Тут есть и всякие привходящие моменты — я упомянул бы о двух, наиболее существенных. Во-первых, раньше, в те же семидесятые, существовали какие-никакие правила игры. Оглядывались на Запад, то, се. А сегодня у нас суверенитет — в том смысле, что мнение Запада нам по барабану, да и мы Западу, если честно, тоже. Нефть качаем, и ладно, а сажают при этом пусть хоть каждого второго. Как раз останется ровно столько народу, сколько нужно для нефти. Сегодня власть привыкла не просто побеждать, а доламывать и дотаптывать: побежденного не милуют, война идет на уничтожение, это как раз одна из немногих методик, которыми спецслужбы овладели в совершенстве. Почти ничего другого они толком не умеют — отсюда и почти стопроцентная уверенность в том, что на ближайшее время это станет их основным занятием. Это и есть их главная нанотехнология.
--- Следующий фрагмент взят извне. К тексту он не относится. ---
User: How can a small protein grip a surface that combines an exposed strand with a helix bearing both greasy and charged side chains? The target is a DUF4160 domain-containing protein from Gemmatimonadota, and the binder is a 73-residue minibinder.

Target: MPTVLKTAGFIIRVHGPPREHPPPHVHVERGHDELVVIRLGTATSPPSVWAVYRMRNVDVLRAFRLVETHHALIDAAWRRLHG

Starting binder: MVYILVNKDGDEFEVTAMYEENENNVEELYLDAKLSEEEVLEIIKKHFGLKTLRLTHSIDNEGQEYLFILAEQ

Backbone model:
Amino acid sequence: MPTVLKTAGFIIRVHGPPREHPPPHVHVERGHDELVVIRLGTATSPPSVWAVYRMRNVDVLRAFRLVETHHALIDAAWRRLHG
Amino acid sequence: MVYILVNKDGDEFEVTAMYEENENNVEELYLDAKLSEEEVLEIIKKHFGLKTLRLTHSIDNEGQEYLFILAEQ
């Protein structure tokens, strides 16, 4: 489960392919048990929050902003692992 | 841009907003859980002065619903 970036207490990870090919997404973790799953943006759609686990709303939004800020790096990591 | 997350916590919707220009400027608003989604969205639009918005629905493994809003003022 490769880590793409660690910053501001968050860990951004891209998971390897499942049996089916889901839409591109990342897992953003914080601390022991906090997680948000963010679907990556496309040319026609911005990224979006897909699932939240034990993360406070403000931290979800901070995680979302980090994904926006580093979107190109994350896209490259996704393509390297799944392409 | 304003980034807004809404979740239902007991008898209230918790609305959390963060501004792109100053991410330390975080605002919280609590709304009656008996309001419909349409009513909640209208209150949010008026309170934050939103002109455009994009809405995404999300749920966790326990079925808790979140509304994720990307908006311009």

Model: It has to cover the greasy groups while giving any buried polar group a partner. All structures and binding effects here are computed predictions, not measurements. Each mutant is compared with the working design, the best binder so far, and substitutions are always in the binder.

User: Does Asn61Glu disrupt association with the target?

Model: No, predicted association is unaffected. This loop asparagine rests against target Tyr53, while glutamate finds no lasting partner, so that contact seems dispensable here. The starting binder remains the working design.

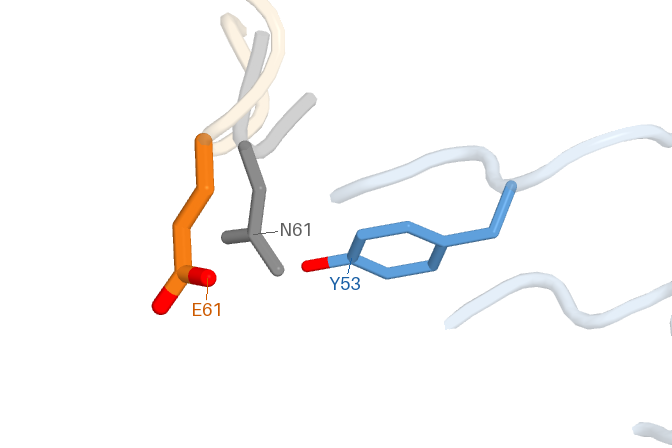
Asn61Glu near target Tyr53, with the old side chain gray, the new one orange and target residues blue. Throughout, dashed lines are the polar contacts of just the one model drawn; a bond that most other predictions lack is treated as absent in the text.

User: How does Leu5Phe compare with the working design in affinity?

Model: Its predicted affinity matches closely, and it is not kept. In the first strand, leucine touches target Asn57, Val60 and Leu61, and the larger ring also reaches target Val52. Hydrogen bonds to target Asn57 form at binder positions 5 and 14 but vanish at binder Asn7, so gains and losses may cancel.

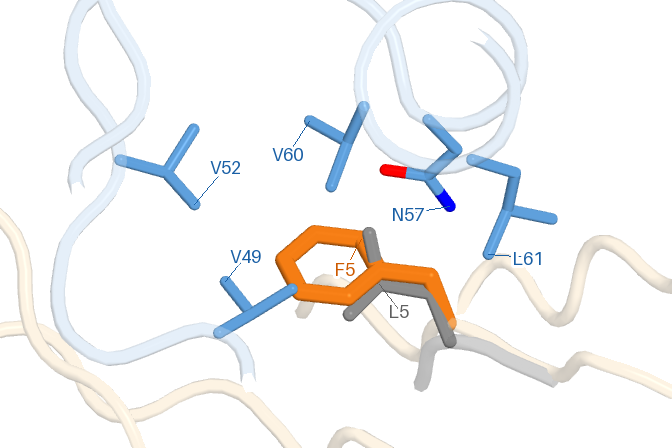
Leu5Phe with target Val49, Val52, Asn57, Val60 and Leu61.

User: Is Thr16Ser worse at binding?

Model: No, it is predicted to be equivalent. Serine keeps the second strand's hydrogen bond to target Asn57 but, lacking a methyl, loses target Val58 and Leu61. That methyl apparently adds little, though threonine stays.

А во-вторых, привычный вывих не так-то легко вылечить. Есть многолетний опыт подхалимажа и вранья, и выстраивания в затылок по первому требованию, и азиатчина в смеси с византийщиной, и государственный садомазохизм, вошедший в кровь и плоть населения, и разврат вседозволенности, и генетическая память. Иначе никак не объяснишь, почему двадцати- и тридцатилетние, не заставшие не только сталинщины, а и брежневщины, — с такой легкостью копируют в «Русском журнале» стилистику советских заметок о Буковском, так самозабвенно прорабатывают колеблющихся и клеймят отщепенцев. Историю не отменишь постановлением — она копится в генах. И в генах у нас с вами, дорогой Аркадий Петрович, ничего особенно хорошего нет.
Но есть и главная причина этого страха, о которой я покамест ничего не сказал, а надо бы.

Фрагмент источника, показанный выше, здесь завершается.